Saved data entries
╔══

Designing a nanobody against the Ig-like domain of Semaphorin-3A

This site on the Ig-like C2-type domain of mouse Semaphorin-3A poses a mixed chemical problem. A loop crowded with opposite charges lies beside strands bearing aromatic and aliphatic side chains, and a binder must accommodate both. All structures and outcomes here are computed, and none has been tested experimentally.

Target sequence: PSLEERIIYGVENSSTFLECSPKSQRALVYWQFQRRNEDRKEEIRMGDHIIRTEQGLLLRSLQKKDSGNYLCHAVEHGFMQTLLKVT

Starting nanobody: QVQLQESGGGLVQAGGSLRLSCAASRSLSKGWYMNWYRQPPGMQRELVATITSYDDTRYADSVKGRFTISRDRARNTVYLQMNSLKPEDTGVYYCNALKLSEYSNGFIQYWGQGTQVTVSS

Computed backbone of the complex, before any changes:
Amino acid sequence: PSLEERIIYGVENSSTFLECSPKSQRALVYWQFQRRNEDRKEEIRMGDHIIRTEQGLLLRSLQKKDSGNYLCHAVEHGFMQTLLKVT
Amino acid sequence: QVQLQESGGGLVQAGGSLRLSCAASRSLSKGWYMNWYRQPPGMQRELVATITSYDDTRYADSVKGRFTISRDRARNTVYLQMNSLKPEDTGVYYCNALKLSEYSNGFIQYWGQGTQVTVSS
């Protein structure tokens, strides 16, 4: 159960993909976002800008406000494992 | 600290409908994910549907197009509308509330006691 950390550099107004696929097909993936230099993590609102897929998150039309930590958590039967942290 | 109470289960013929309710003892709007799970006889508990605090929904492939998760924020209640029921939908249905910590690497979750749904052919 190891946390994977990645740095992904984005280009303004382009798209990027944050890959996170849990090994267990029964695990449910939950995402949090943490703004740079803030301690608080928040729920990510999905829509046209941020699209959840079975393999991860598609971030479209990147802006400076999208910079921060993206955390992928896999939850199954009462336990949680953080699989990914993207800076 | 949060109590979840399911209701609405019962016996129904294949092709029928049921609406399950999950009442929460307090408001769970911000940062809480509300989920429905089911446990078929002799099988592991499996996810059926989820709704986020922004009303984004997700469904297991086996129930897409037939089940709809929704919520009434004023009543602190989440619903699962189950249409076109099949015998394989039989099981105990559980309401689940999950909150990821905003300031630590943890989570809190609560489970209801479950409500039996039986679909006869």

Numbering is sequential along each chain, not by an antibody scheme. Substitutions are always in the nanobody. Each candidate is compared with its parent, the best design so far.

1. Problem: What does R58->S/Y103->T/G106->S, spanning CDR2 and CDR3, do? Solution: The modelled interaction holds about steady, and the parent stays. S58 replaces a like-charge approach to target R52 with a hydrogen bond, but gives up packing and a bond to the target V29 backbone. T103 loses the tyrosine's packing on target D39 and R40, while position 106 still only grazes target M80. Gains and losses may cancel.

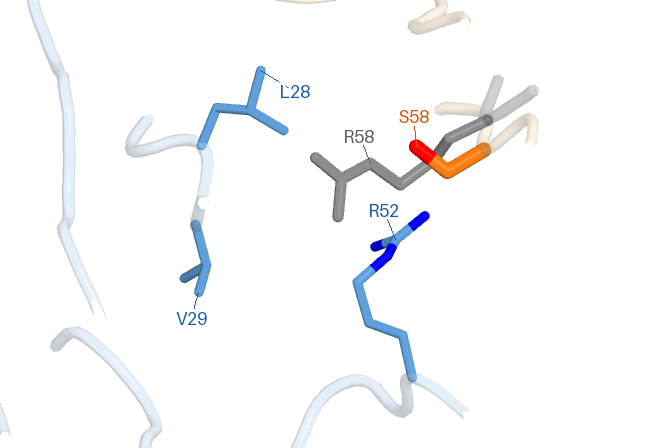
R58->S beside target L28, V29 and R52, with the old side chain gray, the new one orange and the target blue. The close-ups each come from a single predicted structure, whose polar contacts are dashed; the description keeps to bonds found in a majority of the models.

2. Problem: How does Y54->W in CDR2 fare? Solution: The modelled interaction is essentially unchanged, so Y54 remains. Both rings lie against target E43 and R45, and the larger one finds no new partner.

╚══

About this task: Please print the entries exactly as they stand. Images are not part of the copy.

Answer space:
Designing a nanobody against the Ig-like domain of Semaphorin-3A

This site on the Ig-like C2-type domain of mouse Semaphorin-3A poses a mixed chemical problem. A loop crowded with opposite charges lies beside strands bearing aromatic and aliphatic side chains, and a binder must accommodate both. All structures and outcomes here are computed, and none has been tested experimentally.

Target sequence: PSLEERIIYGVENSSTFLECSPKSQRALVYWQFQRRNEDRKEEIRMGDHIIRTEQGLLLRSLQKKDSGNYLCHAVEHGFMQTLLKVT

Starting nanobody: QVQLQESGGGLVQAGGSLRLSCAASRSLSKGWYMNWYRQPPGMQRELVATITSYDDTRYADSVKGRFTISRDRARNTVYLQMNSLKPEDTGVYYCNALKLSEYSNGFIQYWGQGTQVTVSS

Computed backbone of the complex, before any changes:
Amino acid sequence: PSLEERIIYGVENSSTFLECSPKSQRALVYWQFQRRNEDRKEEIRMGDHIIRTEQGLLLRSLQKKDSGNYLCHAVEHGFMQTLLKVT
Amino acid sequence: QVQLQESGGGLVQAGGSLRLSCAASRSLSKGWYMNWYRQPPGMQRELVATITSYDDTRYADSVKGRFTISRDRARNTVYLQMNSLKPEDTGVYYCNALKLSEYSNGFIQYWGQGTQVTVSS
């Protein structure tokens, strides 16, 4: 159960993909976002800008406000494992 | 600290409908994910549907197009509308509330006691 950390550099107004696929097909993936230099993590609102897929998150039309930590958590039967942290 | 109470289960013929309710003892709007799970006889508990605090929904492939998760924020209640029921939908249905910590690497979750749904052919 190891946390994977990645740095992904984005280009303004382009798209990027944050890959996170849990090994267990029964695990449910939950995402949090943490703004740079803030301690608080928040729920990510999905829509046209941020699209959840079975393999991860598609971030479209990147802006400076999208910079921060993206955390992928896999939850199954009462336990949680953080699989990914993207800076 | 949060109590979840399911209701609405019962016996129904294949092709029928049921609406399950999950009442929460307090408001769970911000940062809480509300989920429905089911446990078929002799099988592991499996996810059926989820709704986020922004009303984004997700469904297991086996129930897409037939089940709809929704919520009434004023009543602190989440619903699962189950249409076109099949015998394989039989099981105990559980309401689940999950909150990821905003300031630590943890989570809190609560489970209801479950409500039996039986679909006869």

Numbering is sequential along each chain, not by an antibody scheme. Substitutions are always in the nanobody. Each candidate is compared with its parent, the best design so far.

1. Problem: What does R58->S/Y103->T/G106->S, spanning CDR2 and CDR3, do? Solution: The modelled interaction holds about steady, and the parent stays. S58 replaces a like-charge approach to target R52 with a hydrogen bond, but gives up packing and a bond to the target V29 backbone. T103 loses the tyrosine's packing on target D39 and R40, while position 106 still only grazes target M80. Gains and losses may cancel.

R58->S beside target L28, V29 and R52, with the old side chain gray, the new one orange and the target blue. The close-ups each come from a single predicted structure, whose polar contacts are dashed; the description keeps to bonds found in a majority of the models.

2. Problem: How does Y54->W in CDR2 fare? Solution: The modelled interaction is essentially unchanged, so Y54 remains. Both rings lie against target E43 and R45, and the larger one finds no new partner.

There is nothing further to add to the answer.